Más allá de los datos presupuestarios, el impacto de esta reforma se medirá en la experiencia de los pacientes y en el bienestar de los profesionales. La eliminación de miles de puestos de trabajo podría traducirse en una pérdida de talento difícil de reponer, así como en desmotivación y dificultades para mantener una gestión eficaz durante el proceso de transición. Tras las reformas de 2012, el debilitamiento de las estructuras de salud pública se identificó como uno de los factores que contribuyó a la deficiente respuesta del Reino Unido a la pandemia de COVID-19. Ahora surgen dudas similares: ¿estamos ante un proceso de recentralización que puede generar nuevas vulnerabilidades?

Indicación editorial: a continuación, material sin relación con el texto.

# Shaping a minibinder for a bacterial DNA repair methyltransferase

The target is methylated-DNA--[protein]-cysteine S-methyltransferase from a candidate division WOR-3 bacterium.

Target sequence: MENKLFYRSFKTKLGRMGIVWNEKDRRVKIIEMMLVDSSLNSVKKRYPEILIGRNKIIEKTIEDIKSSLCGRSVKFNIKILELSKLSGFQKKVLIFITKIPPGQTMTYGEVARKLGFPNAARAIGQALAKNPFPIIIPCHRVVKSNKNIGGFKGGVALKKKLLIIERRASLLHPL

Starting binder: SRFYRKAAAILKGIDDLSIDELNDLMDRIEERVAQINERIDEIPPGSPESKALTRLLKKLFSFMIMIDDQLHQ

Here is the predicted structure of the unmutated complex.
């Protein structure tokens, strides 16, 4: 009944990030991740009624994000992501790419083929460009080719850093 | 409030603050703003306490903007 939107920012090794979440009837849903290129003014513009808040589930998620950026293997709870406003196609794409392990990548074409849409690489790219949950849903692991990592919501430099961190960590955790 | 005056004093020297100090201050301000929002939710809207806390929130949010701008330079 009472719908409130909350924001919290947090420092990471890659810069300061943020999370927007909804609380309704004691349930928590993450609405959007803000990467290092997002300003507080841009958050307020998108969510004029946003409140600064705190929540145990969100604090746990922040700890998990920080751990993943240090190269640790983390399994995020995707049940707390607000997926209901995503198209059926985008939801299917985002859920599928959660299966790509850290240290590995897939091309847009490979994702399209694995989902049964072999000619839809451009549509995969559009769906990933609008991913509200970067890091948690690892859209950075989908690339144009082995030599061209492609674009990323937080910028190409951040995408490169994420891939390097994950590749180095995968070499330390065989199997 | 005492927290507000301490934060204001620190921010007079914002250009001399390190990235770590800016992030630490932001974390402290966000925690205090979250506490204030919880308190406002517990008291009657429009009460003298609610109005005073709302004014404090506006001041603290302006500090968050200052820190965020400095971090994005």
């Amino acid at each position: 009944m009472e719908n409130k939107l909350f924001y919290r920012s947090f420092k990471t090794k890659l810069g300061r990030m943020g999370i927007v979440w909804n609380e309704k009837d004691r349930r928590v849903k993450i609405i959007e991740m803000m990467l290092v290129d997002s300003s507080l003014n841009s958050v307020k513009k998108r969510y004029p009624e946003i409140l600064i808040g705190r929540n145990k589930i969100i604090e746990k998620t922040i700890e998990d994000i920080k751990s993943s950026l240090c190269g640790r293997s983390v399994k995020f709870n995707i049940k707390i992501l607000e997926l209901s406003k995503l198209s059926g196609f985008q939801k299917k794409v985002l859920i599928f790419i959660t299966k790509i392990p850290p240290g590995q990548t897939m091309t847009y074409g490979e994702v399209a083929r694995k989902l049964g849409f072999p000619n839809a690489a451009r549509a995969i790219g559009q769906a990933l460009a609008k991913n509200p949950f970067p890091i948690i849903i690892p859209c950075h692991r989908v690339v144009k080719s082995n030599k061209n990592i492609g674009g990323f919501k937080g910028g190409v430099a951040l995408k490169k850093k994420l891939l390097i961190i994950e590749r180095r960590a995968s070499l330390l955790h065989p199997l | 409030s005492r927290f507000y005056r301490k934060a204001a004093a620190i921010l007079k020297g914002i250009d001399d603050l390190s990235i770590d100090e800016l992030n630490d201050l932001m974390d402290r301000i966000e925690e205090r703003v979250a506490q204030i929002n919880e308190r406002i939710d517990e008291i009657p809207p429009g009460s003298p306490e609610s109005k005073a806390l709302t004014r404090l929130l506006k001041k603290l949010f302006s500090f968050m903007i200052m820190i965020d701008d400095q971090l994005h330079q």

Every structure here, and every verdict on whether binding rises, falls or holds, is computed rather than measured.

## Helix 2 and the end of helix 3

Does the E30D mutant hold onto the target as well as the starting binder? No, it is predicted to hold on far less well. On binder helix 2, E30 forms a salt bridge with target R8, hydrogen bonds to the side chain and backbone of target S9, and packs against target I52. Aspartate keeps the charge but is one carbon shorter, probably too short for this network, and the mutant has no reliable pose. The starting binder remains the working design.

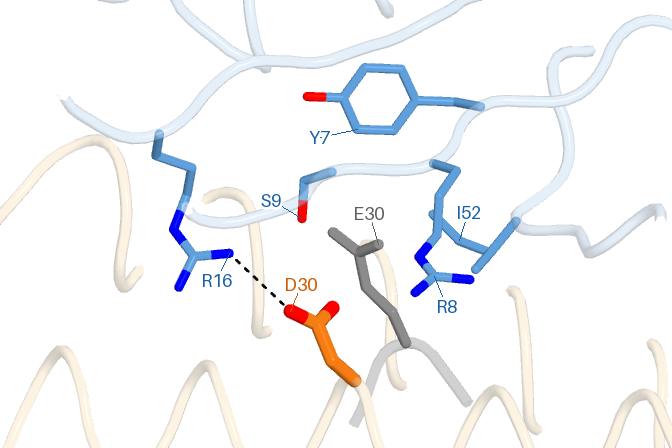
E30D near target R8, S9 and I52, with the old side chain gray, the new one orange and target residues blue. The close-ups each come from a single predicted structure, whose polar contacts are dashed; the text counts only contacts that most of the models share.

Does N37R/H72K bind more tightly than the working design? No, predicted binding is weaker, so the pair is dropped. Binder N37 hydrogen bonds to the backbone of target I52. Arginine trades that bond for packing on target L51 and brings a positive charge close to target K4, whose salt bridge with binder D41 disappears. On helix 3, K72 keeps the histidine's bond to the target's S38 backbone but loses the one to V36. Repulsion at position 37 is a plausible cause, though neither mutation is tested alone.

Una apuesta de alto riesgo para el futuro del NHS
El gobierno de Starmer insiste en que estos cambios son imprescindibles. La abolición de NHS England, aseguran, permitirá liberar cientos de millones de libras anuales que se destinarán a reducir las listas de espera, modernizar infraestructuras y mejorar las condiciones laborales de los profesionales asistenciales. La intención declarada es reconstruir un sistema más ágil, eficiente y sostenible, capaz de responder a los retos de una población envejecida y del aumento de las enfermedades crónicas. El ministro de Salud ha reiterado que se respetarán los principios fundamentales del NHS: atención universal, gratuita en el punto de acceso y basada en la necesidad, no en la capacidad de pago. La marca NHS y su misión fundacional seguirán vigentes, según el gobierno. Sin embargo, la confianza en estas promesas no es unánime. Parte de la sociedad teme que este sea el preludio de una progresiva privatización o, al menos, de una mercantilización de ciertos servicios que erosionen el espíritu original del sistema.

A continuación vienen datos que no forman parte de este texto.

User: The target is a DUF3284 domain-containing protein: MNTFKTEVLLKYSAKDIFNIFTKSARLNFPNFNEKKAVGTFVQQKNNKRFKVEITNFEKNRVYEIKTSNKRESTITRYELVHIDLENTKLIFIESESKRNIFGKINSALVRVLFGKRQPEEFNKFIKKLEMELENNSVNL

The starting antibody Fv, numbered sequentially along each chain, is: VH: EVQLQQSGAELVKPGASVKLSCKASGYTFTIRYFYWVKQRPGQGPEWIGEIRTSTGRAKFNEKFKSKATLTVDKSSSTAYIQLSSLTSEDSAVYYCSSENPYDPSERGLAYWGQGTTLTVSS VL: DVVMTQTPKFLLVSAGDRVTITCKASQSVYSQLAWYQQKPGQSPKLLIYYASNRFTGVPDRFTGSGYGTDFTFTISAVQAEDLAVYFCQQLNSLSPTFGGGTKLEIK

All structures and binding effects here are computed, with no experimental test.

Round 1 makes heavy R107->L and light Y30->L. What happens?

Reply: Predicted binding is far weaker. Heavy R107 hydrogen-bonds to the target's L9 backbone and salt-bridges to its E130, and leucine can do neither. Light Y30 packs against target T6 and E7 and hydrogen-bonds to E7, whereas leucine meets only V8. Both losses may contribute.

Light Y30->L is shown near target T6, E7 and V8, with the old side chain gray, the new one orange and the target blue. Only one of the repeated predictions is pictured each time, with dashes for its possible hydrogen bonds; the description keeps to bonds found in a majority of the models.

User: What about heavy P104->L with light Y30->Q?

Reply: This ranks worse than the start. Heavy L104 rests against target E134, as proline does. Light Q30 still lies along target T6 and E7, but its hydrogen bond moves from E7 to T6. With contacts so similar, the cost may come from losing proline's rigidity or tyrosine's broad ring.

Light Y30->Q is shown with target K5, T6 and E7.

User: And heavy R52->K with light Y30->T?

Las encuestas reflejan esta división. Existe un consenso generalizado en que el NHS necesita reformas para garantizar su sostenibilidad, pero también una desconfianza importante hacia el alcance y la dirección de los cambios anunciados. El 48% de los británicos teme que la eliminación de NHS England suponga una pérdida de control democrático y profesional sobre el sistema, mientras que un 42% apoya la medida confiando en que la gestión directa por parte del gobierno facilitará la rendición de cuentas y mejorará el uso de los recursos públicos.
La reforma del NHS que ha planteado el gobierno laborista es, sin duda, una apuesta ambiciosa. Puede allanar el camino hacia un sistema sanitario más eficiente y resiliente, pero también corre el riesgo de agravar algunos de los problemas actuales si no se gestiona con la prudencia y sensibilidad que requiere una transformación de esta magnitud. Desde la perspectiva de la gestión sanitaria, este momento constituye un laboratorio de observación. Personalmente, contemplo este proceso con especial atención, movido por la profunda admiración que siempre he sentido hacia el NHS y por la influencia que su modelo ha ejercido sobre mi propia cultura gestora. Habrá que seguir de cerca su implementación y sus consecuencias, tanto para los pacientes y los profesionales como para el conjunto del sistema. Mientras tanto, la sociedad británica y la comunidad internacional asistiremos expectantes a una reforma que podría redefinir el modelo de sanidad pública que ha sido, durante décadas, un referente en Europa y en el mundo.